[Extracted records]
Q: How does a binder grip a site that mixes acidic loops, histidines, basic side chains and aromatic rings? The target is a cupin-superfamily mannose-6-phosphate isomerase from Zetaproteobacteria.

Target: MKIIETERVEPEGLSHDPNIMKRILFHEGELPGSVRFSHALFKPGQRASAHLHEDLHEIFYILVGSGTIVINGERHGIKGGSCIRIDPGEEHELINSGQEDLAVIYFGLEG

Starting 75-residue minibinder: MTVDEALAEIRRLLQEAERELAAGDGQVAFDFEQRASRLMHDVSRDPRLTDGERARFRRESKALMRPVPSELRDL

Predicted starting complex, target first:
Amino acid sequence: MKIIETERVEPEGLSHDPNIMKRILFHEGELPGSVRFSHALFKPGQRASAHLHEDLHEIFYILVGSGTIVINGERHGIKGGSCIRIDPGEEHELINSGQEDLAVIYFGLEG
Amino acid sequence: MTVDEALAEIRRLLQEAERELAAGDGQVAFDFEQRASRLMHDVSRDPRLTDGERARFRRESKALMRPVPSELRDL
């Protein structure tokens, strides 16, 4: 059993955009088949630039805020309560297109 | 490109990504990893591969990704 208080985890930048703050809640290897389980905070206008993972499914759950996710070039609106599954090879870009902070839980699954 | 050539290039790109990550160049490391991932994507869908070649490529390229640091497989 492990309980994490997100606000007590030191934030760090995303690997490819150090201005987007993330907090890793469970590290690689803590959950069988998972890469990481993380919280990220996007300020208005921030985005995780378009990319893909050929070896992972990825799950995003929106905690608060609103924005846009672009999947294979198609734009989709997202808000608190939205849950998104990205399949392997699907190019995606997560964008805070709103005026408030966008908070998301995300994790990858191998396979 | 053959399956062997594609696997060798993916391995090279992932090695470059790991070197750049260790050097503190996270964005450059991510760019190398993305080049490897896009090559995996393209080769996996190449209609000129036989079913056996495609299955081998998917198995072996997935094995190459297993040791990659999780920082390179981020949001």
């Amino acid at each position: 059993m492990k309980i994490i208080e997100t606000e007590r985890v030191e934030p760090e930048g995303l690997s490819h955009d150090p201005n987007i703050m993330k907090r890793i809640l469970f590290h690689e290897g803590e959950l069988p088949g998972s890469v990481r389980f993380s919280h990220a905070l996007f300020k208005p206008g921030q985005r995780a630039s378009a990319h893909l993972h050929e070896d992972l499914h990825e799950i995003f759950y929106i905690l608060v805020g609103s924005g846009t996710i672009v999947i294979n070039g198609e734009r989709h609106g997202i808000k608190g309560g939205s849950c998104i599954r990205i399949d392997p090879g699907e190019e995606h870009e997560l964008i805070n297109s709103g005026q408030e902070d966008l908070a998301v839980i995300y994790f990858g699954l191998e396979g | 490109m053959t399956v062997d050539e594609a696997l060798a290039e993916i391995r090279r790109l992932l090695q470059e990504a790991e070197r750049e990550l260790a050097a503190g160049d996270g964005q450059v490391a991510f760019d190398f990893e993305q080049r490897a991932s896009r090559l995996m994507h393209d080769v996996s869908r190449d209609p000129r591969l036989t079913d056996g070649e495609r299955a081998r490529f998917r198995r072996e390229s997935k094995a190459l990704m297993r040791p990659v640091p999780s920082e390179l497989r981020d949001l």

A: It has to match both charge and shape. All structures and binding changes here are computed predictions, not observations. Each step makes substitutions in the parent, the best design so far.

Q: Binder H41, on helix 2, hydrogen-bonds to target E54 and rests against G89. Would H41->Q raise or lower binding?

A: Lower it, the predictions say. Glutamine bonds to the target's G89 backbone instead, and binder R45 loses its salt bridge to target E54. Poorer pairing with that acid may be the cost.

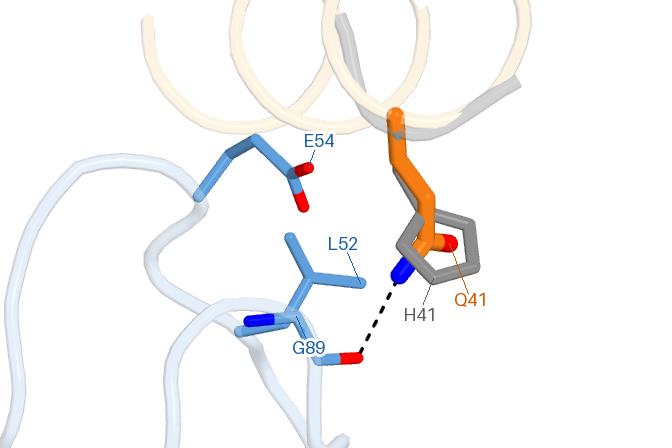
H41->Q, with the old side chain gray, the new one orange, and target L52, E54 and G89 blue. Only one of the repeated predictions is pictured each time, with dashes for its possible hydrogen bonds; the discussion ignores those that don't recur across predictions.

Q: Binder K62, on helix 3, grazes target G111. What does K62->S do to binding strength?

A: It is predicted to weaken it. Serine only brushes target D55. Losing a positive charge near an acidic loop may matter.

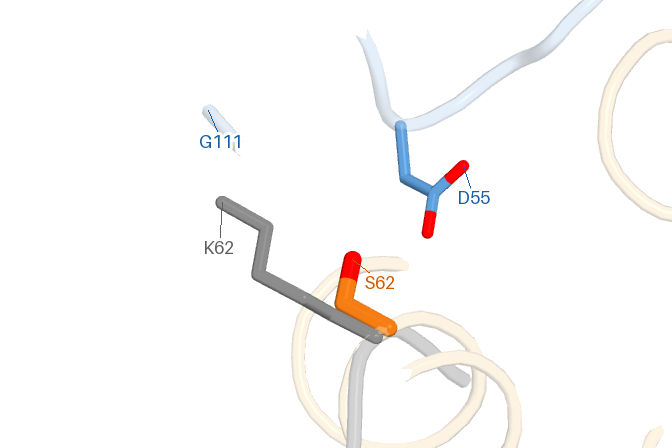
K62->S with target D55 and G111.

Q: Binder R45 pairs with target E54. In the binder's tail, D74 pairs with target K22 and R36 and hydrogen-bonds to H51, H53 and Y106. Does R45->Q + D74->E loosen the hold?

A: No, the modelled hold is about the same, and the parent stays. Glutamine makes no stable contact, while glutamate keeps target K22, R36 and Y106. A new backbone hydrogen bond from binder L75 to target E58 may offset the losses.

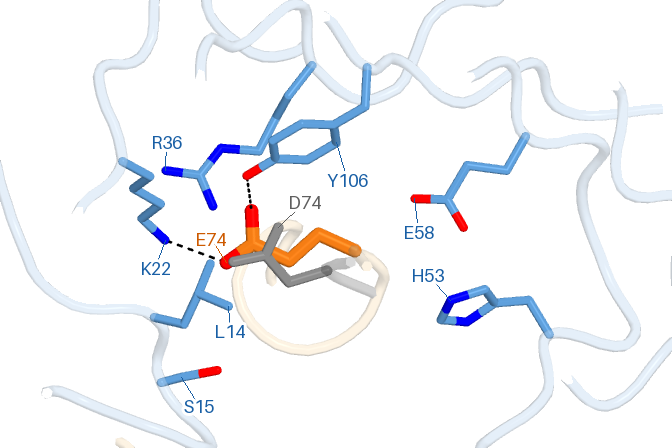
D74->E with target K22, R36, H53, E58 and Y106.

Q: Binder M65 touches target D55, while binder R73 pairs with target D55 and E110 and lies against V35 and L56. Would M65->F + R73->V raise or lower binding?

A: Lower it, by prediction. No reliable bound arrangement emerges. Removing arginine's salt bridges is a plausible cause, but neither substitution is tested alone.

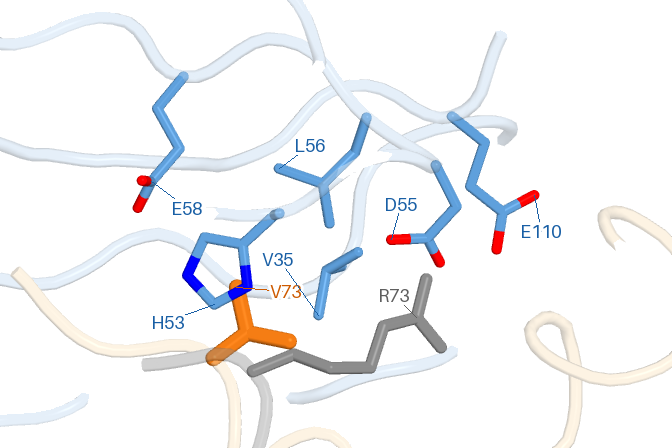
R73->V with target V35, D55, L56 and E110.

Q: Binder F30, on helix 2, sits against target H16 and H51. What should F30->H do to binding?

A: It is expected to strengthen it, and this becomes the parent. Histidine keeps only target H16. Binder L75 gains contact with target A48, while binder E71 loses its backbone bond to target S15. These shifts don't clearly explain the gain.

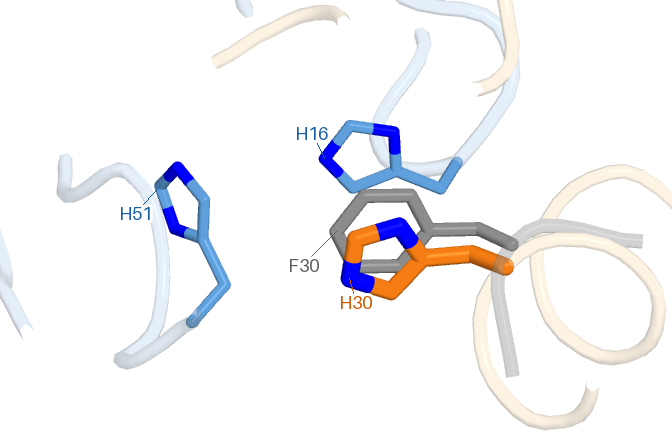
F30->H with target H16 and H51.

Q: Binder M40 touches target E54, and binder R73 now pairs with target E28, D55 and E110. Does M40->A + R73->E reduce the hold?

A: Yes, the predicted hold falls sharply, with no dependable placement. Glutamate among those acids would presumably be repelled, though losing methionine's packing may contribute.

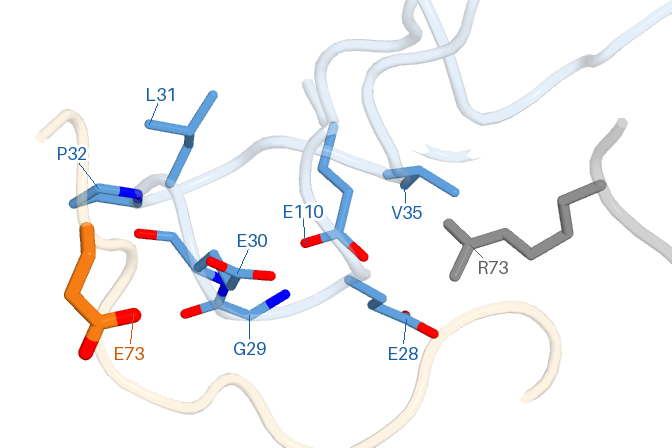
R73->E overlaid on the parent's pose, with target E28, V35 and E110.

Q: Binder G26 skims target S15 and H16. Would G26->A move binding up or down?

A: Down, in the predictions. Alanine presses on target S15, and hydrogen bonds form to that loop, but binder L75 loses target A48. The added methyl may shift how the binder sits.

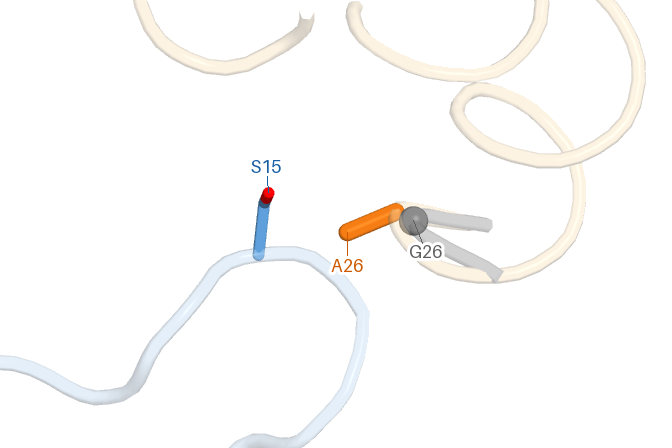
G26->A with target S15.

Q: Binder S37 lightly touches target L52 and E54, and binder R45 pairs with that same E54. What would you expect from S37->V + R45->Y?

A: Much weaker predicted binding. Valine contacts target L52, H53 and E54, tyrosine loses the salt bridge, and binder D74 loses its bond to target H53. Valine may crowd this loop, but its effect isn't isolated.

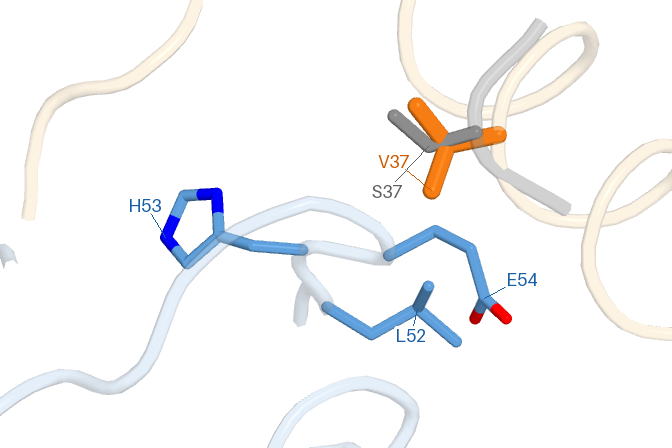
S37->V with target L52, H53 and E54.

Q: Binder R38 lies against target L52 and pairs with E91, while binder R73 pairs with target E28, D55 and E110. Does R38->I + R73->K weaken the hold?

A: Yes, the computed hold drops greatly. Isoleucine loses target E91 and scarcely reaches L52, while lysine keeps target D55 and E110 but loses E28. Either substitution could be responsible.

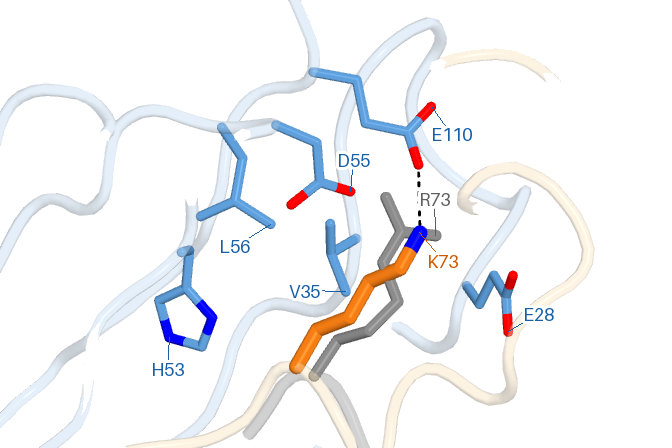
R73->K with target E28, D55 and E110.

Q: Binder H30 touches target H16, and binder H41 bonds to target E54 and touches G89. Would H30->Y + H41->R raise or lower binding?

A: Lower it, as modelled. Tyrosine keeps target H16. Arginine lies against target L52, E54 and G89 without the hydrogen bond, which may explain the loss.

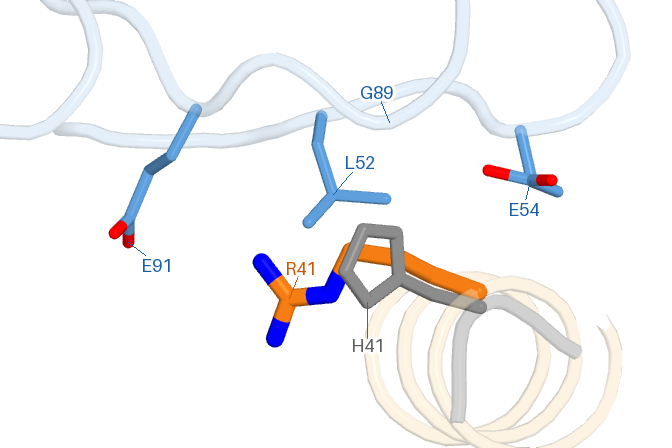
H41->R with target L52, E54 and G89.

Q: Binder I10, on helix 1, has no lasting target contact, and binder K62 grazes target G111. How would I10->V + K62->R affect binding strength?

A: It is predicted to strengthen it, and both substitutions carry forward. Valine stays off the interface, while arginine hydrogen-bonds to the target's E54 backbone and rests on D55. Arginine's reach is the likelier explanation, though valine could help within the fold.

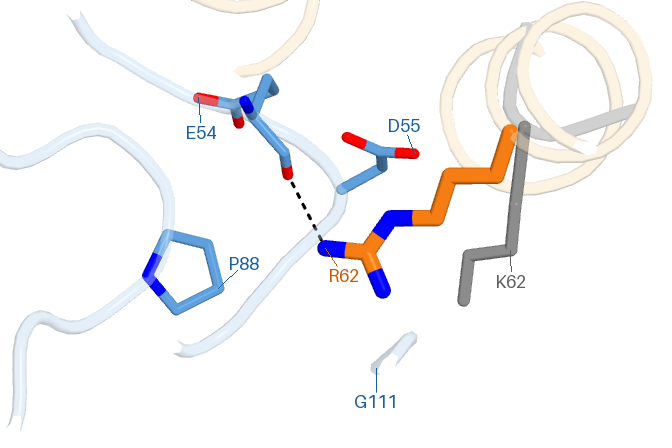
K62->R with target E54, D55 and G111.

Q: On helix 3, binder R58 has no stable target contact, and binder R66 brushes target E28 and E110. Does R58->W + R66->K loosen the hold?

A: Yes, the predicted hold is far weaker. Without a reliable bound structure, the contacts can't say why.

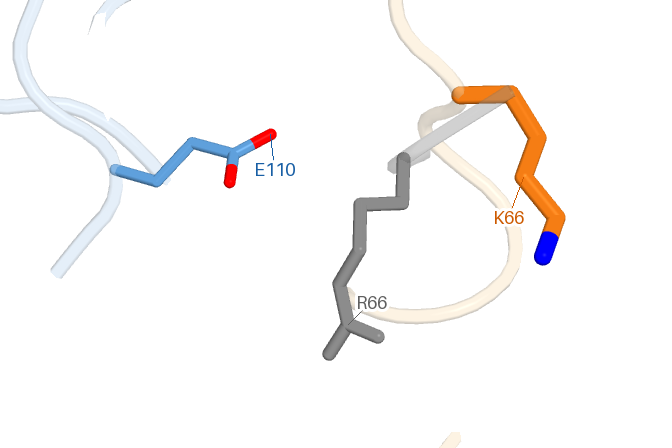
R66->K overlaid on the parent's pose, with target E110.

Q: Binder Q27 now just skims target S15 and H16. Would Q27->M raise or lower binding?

**Exercise description**
The records above are to be repeated word for word, with the pictures omitted.

**Result**
Q: How does a binder grip a site that mixes acidic loops, histidines, basic side chains and aromatic rings? The target is a cupin-superfamily mannose-6-phosphate isomerase from Zetaproteobacteria.

Target: MKIIETERVEPEGLSHDPNIMKRILFHEGELPGSVRFSHALFKPGQRASAHLHEDLHEIFYILVGSGTIVINGERHGIKGGSCIRIDPGEEHELINSGQEDLAVIYFGLEG

Starting 75-residue minibinder: MTVDEALAEIRRLLQEAERELAAGDGQVAFDFEQRASRLMHDVSRDPRLTDGERARFRRESKALMRPVPSELRDL

Predicted starting complex, target first:
Amino acid sequence: MKIIETERVEPEGLSHDPNIMKRILFHEGELPGSVRFSHALFKPGQRASAHLHEDLHEIFYILVGSGTIVINGERHGIKGGSCIRIDPGEEHELINSGQEDLAVIYFGLEG
Amino acid sequence: MTVDEALAEIRRLLQEAERELAAGDGQVAFDFEQRASRLMHDVSRDPRLTDGERARFRRESKALMRPVPSELRDL
């Protein structure tokens, strides 16, 4: 059993955009088949630039805020309560297109 | 490109990504990893591969990704 208080985890930048703050809640290897389980905070206008993972499914759950996710070039609106599954090879870009902070839980699954 | 050539290039790109990550160049490391991932994507869908070649490529390229640091497989 492990309980994490997100606000007590030191934030760090995303690997490819150090201005987007993330907090890793469970590290690689803590959950069988998972890469990481993380919280990220996007300020208005921030985005995780378009990319893909050929070896992972990825799950995003929106905690608060609103924005846009672009999947294979198609734009989709997202808000608190939205849950998104990205399949392997699907190019995606997560964008805070709103005026408030966008908070998301995300994790990858191998396979 | 053959399956062997594609696997060798993916391995090279992932090695470059790991070197750049260790050097503190996270964005450059991510760019190398993305080049490897896009090559995996393209080769996996190449209609000129036989079913056996495609299955081998998917198995072996997935094995190459297993040791990659999780920082390179981020949001």
């Amino acid at each position: 059993m492990k309980i994490i208080e997100t606000e007590r985890v030191e934030p760090e930048g995303l690997s490819h955009d150090p201005n987007i703050m993330k907090r890793i809640l469970f590290h690689e290897g803590e959950l069988p088949g998972s890469v990481r389980f993380s919280h990220a905070l996007f300020k208005p206008g921030q985005r995780a630039s378009a990319h893909l993972h050929e070896d992972l499914h990825e799950i995003f759950y929106i905690l608060v805020g609103s924005g846009t996710i672009v999947i294979n070039g198609e734009r989709h609106g997202i808000k608190g309560g939205s849950c998104i599954r990205i399949d392997p090879g699907e190019e995606h870009e997560l964008i805070n297109s709103g005026q408030e902070d966008l908070a998301v839980i995300y994790f990858g699954l191998e396979g | 490109m053959t399956v062997d050539e594609a696997l060798a290039e993916i391995r090279r790109l992932l090695q470059e990504a790991e070197r750049e990550l260790a050097a503190g160049d996270g964005q450059v490391a991510f760019d190398f990893e993305q080049r490897a991932s896009r090559l995996m994507h393209d080769v996996s869908r190449d209609p000129r591969l036989t079913d056996g070649e495609r299955a081998r490529f998917r198995r072996e390229s997935k094995a190459l990704m297993r040791p990659v640091p999780s920082e390179l497989r981020d949001l």

A: It has to match both charge and shape. All structures and binding changes here are computed predictions, not observations. Each step makes substitutions in the parent, the best design so far.

Q: Binder H41, on helix 2, hydrogen-bonds to target E54 and rests against G89. Would H41->Q raise or lower binding?

A: Lower it, the predictions say. Glutamine bonds to the target's G89 backbone instead, and binder R45 loses its salt bridge to target E54. Poorer pairing with that acid may be the cost.

H41->Q, with the old side chain gray, the new one orange, and target L52, E54 and G89 blue. Only one of the repeated predictions is pictured each time, with dashes for its possible hydrogen bonds; the discussion ignores those that don't recur across predictions.

Q: Binder K62, on helix 3, grazes target G111. What does K62->S do to binding strength?

A: It is predicted to weaken it. Serine only brushes target D55. Losing a positive charge near an acidic loop may matter.

K62->S with target D55 and G111.

Q: Binder R45 pairs with target E54. In the binder's tail, D74 pairs with target K22 and R36 and hydrogen-bonds to H51, H53 and Y106. Does R45->Q + D74->E loosen the hold?

A: No, the modelled hold is about the same, and the parent stays. Glutamine makes no stable contact, while glutamate keeps target K22, R36 and Y106. A new backbone hydrogen bond from binder L75 to target E58 may offset the losses.

D74->E with target K22, R36, H53, E58 and Y106.

Q: Binder M65 touches target D55, while binder R73 pairs with target D55 and E110 and lies against V35 and L56. Would M65->F + R73->V raise or lower binding?

A: Lower it, by prediction. No reliable bound arrangement emerges. Removing arginine's salt bridges is a plausible cause, but neither substitution is tested alone.

R73->V with target V35, D55, L56 and E110.

Q: Binder F30, on helix 2, sits against target H16 and H51. What should F30->H do to binding?

A: It is expected to strengthen it, and this becomes the parent. Histidine keeps only target H16. Binder L75 gains contact with target A48, while binder E71 loses its backbone bond to target S15. These shifts don't clearly explain the gain.

F30->H with target H16 and H51.

Q: Binder M40 touches target E54, and binder R73 now pairs with target E28, D55 and E110. Does M40->A + R73->E reduce the hold?

A: Yes, the predicted hold falls sharply, with no dependable placement. Glutamate among those acids would presumably be repelled, though losing methionine's packing may contribute.

R73->E overlaid on the parent's pose, with target E28, V35 and E110.

Q: Binder G26 skims target S15 and H16. Would G26->A move binding up or down?

A: Down, in the predictions. Alanine presses on target S15, and hydrogen bonds form to that loop, but binder L75 loses target A48. The added methyl may shift how the binder sits.

G26->A with target S15.

Q: Binder S37 lightly touches target L52 and E54, and binder R45 pairs with that same E54. What would you expect from S37->V + R45->Y?

A: Much weaker predicted binding. Valine contacts target L52, H53 and E54, tyrosine loses the salt bridge, and binder D74 loses its bond to target H53. Valine may crowd this loop, but its effect isn't isolated.

S37->V with target L52, H53 and E54.

Q: Binder R38 lies against target L52 and pairs with E91, while binder R73 pairs with target E28, D55 and E110. Does R38->I + R73->K weaken the hold?

A: Yes, the computed hold drops greatly. Isoleucine loses target E91 and scarcely reaches L52, while lysine keeps target D55 and E110 but loses E28. Either substitution could be responsible.

R73->K with target E28, D55 and E110.

Q: Binder H30 touches target H16, and binder H41 bonds to target E54 and touches G89. Would H30->Y + H41->R raise or lower binding?

A: Lower it, as modelled. Tyrosine keeps target H16. Arginine lies against target L52, E54 and G89 without the hydrogen bond, which may explain the loss.

H41->R with target L52, E54 and G89.

Q: Binder I10, on helix 1, has no lasting target contact, and binder K62 grazes target G111. How would I10->V + K62->R affect binding strength?

A: It is predicted to strengthen it, and both substitutions carry forward. Valine stays off the interface, while arginine hydrogen-bonds to the target's E54 backbone and rests on D55. Arginine's reach is the likelier explanation, though valine could help within the fold.

K62->R with target E54, D55 and G111.

Q: On helix 3, binder R58 has no stable target contact, and binder R66 brushes target E28 and E110. Does R58->W + R66->K loosen the hold?

A: Yes, the predicted hold is far weaker. Without a reliable bound structure, the contacts can't say why.

R66->K overlaid on the parent's pose, with target E110.

Q: Binder Q27 now just skims target S15 and H16. Would Q27->M raise or lower binding?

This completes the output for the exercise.